Ok, so I know that I have SO MUCH to be thankful for. I do, I realize it. But can I have a few minutes for what will seem like a trivial pity party? Please? Ok, thank you.
Elliott has been complaining of stomach pain for over a week now. We've been to the clinic once, I've talked to the doc on the phone twice (once he was at home, bless him), and we have our 2nd prescription being called in now. It could very well be anxiety. Could be nothing. But this mom is a major worrier. You would be going "AHA!" right about now if he was burdened with my genetics. Related, quite possibly, is the fact that he is once again -- after the nicest of reprieves -- crying about going to daycare again. S-I-G-H. So, that is how my week kicked off. Plus, today was teacher request day for 4k at "big school." Jero called me 2x before I ever even made it there. Once to tell me he didn't know two of the names on the sheet, and once to tell me that the monthly cost had doubled. D-O-U-B-L-E-D. No, it's not a horrendous amount. However, I have been tiding myself over/giving myself hope/not letting myself jump off a cliff by telling myself over and over again, "I'll have $200/month extra this fall..."

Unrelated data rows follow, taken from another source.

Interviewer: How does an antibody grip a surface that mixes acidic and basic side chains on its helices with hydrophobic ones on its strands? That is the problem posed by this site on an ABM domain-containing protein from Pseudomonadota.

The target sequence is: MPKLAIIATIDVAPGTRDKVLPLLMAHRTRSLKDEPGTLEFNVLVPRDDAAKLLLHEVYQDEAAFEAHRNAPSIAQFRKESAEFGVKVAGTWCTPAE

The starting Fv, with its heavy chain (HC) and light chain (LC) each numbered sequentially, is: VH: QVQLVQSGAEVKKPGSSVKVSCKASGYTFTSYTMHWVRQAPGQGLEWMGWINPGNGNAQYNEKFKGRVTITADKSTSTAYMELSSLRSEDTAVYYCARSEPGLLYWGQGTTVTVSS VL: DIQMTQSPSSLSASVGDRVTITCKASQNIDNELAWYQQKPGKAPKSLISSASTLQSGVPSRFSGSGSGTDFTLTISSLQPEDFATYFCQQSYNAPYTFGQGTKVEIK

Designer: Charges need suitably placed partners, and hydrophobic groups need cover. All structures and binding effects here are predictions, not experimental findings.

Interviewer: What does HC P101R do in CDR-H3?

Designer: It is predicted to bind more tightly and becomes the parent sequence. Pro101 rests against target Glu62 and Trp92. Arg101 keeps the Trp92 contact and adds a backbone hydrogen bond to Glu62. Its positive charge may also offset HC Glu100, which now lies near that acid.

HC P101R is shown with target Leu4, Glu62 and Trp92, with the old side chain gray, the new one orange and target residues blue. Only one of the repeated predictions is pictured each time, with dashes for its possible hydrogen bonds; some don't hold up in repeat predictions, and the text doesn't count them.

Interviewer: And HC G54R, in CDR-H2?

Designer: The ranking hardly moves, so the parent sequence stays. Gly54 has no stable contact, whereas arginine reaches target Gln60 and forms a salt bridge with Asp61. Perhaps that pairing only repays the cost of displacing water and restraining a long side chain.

Was this a morning of epic disaster? No. Did it start my day off gripey? Yes. Is it normal stuff people deal with all the time? Yes. However, for now, I am indulging in a little pity party for one. I do look splendid in my pink feather boa, after all, and therefore should wear it every chance I get.
3 comments:
I'm sorry. I do however feel worse about your Toy Story outlook. It's a crazy world.
Sorry you had a bad day. I have something that will make you laugh.... Our names were printed in the Sunday paper yesterday for not cutting our yard at our old house. Turns out it is still somehow in our name and the new owners have not only failed to cut their grass but they have also failed to pay the taxes.
Kasey, how terrible! That would make me wanna show my tail to those other folks!